Write out every line below that contains "HEPN".

Records from a data source:
↓↓↓
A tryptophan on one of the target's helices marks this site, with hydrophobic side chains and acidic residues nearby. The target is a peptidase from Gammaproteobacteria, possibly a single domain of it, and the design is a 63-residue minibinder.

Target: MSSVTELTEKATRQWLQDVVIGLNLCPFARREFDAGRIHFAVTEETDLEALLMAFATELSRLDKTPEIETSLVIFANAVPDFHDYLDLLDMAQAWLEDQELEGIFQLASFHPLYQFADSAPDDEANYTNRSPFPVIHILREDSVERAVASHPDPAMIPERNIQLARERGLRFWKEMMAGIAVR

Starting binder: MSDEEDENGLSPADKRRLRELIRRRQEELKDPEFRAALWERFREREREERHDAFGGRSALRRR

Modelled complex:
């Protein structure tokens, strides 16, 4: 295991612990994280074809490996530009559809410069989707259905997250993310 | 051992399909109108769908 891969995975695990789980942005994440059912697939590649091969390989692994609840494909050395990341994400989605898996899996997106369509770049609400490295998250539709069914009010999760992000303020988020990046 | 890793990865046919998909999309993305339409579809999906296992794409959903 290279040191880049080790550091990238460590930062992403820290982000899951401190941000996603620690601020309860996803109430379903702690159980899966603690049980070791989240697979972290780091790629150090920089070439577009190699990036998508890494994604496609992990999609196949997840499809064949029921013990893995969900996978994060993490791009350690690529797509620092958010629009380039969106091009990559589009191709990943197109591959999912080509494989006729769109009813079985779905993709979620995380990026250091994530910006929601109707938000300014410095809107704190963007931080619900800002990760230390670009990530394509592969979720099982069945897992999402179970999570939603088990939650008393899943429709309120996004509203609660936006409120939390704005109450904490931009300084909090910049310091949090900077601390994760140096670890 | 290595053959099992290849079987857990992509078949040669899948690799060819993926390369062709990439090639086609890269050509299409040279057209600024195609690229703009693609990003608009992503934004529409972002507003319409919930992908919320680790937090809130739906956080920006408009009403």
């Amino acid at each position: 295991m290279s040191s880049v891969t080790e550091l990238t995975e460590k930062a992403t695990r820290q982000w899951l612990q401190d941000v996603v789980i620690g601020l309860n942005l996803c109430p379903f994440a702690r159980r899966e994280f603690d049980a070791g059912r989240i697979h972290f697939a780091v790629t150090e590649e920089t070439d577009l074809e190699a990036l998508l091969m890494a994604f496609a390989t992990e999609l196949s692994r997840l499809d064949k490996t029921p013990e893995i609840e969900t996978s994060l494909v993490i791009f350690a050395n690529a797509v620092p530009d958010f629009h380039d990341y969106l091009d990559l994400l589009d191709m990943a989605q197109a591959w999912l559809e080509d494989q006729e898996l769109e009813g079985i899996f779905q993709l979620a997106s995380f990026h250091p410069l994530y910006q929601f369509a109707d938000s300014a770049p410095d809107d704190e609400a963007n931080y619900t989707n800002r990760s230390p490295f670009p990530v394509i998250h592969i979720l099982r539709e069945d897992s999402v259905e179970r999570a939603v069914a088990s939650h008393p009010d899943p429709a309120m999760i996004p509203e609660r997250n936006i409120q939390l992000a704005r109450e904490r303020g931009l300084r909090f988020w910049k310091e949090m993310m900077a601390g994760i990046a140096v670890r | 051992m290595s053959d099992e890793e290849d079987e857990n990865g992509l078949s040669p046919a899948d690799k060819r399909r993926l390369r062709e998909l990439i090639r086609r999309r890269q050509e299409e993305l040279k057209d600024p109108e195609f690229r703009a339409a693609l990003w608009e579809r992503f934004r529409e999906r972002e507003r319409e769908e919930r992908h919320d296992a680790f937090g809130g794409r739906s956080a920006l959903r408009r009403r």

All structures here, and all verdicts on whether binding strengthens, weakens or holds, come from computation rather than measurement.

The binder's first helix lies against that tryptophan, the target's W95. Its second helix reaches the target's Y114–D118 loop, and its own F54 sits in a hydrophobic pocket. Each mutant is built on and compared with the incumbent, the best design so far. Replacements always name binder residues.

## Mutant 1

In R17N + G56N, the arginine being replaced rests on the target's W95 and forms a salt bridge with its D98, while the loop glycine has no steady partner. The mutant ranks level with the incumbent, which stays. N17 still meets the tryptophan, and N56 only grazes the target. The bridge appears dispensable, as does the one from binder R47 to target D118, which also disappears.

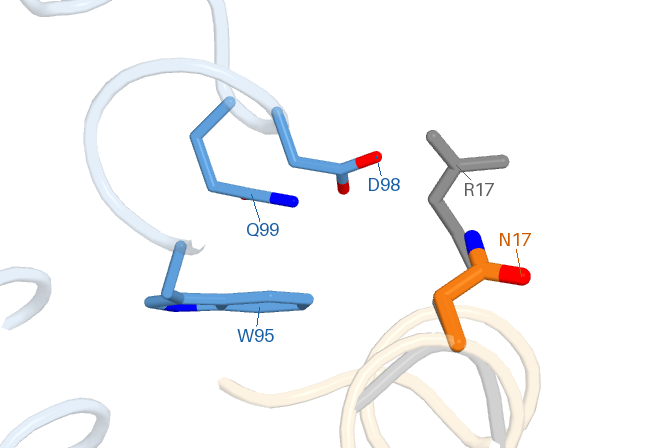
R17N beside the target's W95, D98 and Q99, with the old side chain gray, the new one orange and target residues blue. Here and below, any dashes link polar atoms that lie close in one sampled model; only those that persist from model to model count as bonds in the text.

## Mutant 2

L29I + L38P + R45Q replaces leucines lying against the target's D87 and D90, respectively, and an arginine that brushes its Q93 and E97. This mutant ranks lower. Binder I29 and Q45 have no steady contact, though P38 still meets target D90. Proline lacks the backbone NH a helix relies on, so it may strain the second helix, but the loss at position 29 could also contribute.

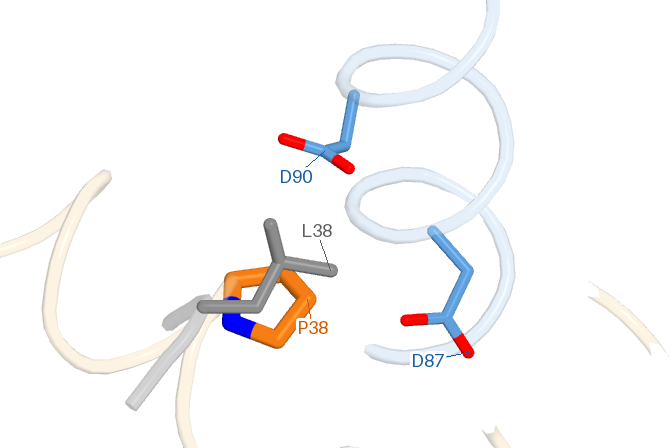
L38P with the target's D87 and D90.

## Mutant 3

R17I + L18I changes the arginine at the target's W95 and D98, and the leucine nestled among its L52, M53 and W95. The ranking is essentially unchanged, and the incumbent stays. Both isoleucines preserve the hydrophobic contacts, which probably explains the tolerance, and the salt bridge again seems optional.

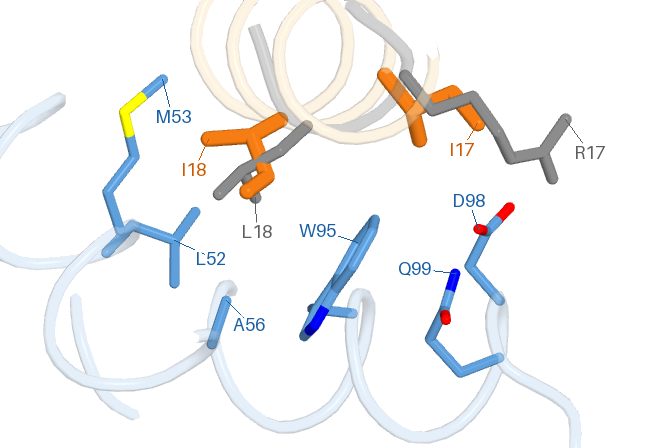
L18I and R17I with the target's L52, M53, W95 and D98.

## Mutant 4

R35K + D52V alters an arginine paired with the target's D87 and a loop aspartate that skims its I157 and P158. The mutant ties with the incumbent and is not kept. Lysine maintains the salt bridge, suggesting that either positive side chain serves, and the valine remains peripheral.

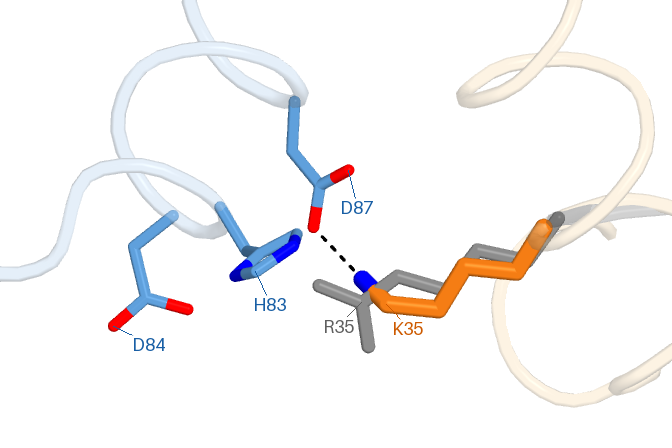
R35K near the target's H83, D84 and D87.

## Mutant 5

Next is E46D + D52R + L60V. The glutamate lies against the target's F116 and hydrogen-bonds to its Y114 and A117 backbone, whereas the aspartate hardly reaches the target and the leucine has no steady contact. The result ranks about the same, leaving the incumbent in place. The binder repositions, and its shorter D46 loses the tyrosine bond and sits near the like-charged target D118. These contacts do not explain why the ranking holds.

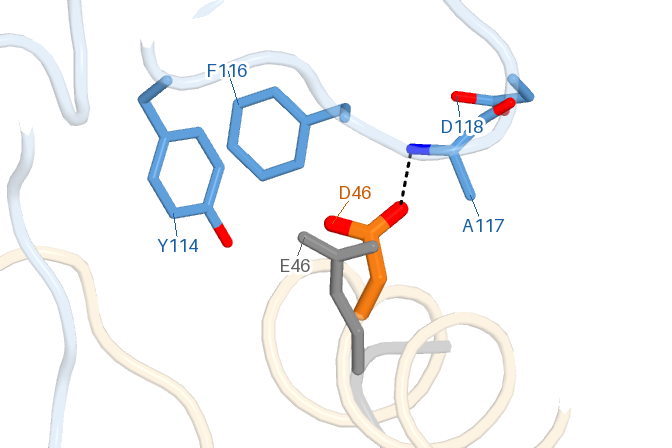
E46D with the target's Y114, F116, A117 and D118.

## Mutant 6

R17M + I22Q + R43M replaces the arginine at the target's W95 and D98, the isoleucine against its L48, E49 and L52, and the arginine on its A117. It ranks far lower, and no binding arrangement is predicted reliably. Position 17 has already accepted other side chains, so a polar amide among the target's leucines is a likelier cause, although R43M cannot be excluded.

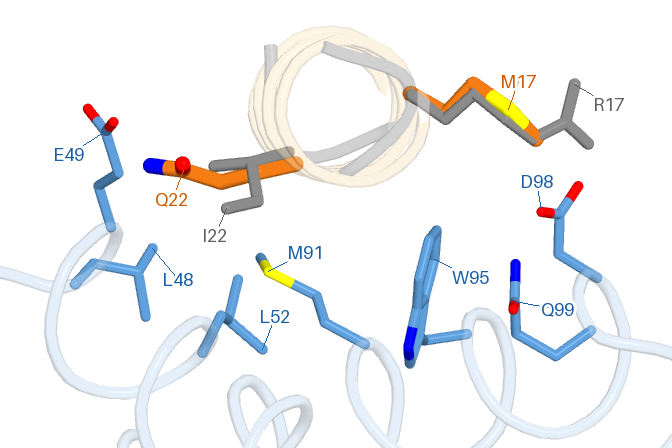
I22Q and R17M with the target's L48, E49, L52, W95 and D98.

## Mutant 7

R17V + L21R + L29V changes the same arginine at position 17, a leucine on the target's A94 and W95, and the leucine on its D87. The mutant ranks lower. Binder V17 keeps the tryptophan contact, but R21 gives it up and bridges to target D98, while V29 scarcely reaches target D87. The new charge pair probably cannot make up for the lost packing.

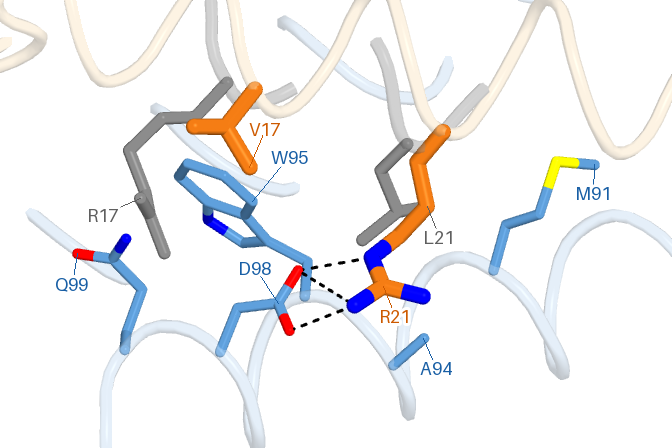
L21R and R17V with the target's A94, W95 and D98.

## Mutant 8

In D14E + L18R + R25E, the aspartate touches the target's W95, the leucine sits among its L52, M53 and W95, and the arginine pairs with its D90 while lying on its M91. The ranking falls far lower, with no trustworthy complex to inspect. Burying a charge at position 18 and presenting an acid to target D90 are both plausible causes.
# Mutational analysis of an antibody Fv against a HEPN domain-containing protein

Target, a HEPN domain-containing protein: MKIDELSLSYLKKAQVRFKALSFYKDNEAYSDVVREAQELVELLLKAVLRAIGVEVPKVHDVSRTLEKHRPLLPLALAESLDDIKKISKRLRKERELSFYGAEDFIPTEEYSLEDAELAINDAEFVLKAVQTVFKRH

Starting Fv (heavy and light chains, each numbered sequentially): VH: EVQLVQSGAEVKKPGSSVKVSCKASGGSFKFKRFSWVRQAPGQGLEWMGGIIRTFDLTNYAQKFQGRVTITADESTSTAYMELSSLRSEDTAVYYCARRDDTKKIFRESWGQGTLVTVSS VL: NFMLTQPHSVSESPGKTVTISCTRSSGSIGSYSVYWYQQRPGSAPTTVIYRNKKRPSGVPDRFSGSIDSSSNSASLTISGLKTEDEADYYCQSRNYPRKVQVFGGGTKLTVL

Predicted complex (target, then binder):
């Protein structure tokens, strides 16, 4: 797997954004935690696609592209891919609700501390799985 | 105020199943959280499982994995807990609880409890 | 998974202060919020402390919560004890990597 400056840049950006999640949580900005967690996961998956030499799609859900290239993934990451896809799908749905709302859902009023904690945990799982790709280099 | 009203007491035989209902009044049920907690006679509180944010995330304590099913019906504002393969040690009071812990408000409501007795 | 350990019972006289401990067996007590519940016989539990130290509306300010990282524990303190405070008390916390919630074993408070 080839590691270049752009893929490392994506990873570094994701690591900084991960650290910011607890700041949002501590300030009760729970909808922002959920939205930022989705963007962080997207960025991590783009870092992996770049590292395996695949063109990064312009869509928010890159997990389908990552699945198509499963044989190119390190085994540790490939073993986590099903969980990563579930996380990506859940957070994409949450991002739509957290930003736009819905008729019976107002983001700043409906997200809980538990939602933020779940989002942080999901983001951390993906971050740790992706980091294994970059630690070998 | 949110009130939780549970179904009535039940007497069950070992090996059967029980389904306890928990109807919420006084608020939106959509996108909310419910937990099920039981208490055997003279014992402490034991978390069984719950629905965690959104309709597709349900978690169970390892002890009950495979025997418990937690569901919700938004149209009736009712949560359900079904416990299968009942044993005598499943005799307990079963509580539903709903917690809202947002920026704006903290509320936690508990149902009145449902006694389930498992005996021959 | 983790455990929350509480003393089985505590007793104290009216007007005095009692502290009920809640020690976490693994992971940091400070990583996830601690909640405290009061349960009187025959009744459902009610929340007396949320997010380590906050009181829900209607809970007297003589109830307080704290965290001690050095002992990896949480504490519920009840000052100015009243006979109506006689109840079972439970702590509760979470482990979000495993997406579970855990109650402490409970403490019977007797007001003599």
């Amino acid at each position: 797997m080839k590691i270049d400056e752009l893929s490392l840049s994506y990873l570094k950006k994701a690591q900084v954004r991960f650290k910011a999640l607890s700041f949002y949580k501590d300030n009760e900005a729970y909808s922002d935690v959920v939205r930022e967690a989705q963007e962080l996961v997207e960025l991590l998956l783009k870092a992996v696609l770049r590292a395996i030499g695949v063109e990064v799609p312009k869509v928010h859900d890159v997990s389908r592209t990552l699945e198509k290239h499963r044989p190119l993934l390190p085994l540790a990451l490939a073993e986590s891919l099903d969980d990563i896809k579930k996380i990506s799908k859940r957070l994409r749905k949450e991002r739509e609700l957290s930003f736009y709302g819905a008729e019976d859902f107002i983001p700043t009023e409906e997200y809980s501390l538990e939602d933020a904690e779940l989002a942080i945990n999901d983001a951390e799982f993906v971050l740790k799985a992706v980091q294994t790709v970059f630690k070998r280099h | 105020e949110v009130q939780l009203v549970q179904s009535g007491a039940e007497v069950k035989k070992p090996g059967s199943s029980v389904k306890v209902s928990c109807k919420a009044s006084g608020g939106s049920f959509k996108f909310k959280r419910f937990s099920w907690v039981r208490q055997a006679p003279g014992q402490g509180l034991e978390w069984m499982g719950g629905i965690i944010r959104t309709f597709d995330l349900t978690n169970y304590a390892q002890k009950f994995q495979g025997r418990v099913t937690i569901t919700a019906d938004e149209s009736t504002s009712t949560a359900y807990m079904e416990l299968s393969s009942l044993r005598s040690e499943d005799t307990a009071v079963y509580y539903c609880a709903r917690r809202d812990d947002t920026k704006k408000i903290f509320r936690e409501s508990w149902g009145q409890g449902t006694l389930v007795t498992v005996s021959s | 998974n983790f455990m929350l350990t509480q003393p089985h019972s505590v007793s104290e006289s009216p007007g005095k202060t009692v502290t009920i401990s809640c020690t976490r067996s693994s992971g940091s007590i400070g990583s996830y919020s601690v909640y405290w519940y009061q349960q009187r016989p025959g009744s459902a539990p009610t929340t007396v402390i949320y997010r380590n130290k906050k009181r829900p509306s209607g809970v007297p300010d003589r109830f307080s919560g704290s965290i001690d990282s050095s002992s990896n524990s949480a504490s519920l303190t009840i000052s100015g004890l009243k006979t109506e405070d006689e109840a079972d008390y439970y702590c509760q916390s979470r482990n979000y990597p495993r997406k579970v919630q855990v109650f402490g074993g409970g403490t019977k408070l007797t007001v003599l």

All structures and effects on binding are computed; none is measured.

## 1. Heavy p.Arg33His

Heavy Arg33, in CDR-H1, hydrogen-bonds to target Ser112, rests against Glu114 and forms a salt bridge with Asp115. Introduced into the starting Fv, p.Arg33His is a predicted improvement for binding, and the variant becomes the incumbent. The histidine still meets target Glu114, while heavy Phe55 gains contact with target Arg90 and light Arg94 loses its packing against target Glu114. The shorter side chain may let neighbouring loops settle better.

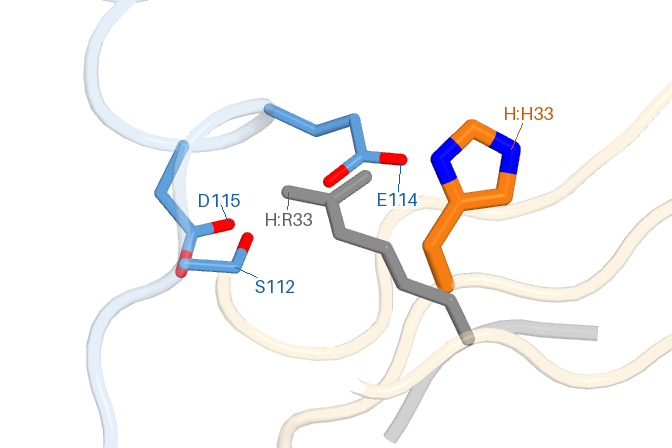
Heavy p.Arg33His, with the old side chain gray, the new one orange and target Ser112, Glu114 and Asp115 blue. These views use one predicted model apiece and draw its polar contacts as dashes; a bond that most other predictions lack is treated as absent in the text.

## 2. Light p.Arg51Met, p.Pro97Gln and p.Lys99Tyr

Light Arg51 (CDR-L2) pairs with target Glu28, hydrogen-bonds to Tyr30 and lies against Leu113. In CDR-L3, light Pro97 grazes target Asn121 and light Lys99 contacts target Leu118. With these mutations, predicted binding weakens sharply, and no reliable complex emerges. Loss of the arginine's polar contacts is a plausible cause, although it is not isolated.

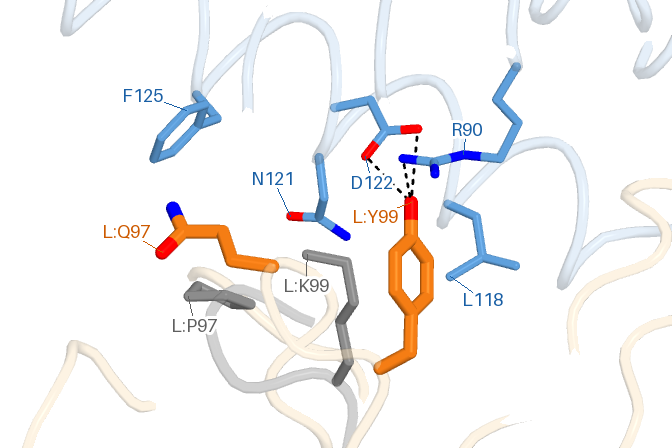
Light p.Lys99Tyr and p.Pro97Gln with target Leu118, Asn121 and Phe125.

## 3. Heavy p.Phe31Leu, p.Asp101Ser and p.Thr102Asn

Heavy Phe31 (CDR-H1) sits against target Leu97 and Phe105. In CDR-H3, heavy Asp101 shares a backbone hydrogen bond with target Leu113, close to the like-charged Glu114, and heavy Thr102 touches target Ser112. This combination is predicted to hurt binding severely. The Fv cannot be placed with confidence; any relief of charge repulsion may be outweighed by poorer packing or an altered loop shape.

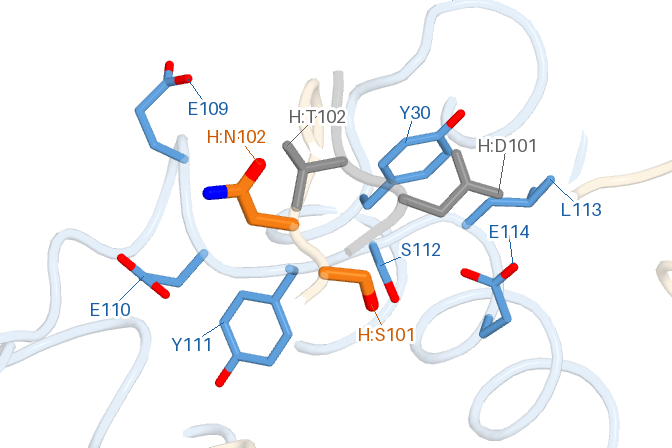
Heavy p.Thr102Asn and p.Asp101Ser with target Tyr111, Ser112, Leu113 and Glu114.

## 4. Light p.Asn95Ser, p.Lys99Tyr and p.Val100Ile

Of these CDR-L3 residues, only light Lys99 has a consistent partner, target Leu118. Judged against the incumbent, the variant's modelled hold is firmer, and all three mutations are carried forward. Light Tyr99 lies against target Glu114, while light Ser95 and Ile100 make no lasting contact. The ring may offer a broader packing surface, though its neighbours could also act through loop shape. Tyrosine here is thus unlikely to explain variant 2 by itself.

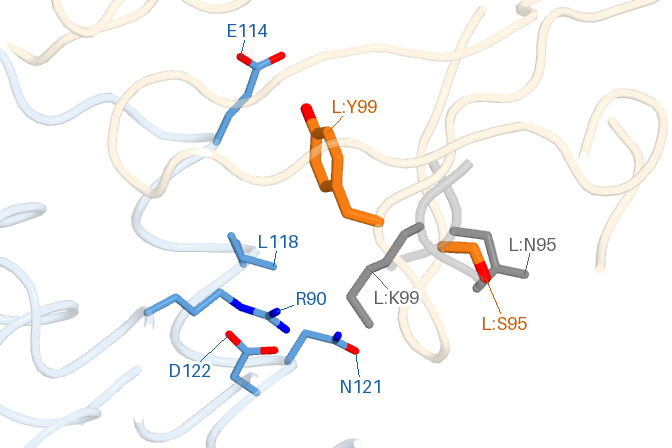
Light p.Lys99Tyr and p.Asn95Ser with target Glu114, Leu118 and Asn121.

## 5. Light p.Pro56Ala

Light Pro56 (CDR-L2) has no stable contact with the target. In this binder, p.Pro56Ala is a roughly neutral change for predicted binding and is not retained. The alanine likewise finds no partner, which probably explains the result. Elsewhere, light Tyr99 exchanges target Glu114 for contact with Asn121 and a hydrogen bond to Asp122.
↑↑↑
Result of this task:
# Mutational analysis of an antibody Fv against a HEPN domain-containing protein
Target, a HEPN domain-containing protein: MKIDELSLSYLKKAQVRFKALSFYKDNEAYSDVVREAQELVELLLKAVLRAIGVEVPKVHDVSRTLEKHRPLLPLALAESLDDIKKISKRLRKERELSFYGAEDFIPTEEYSLEDAELAINDAEFVLKAVQTVFKRH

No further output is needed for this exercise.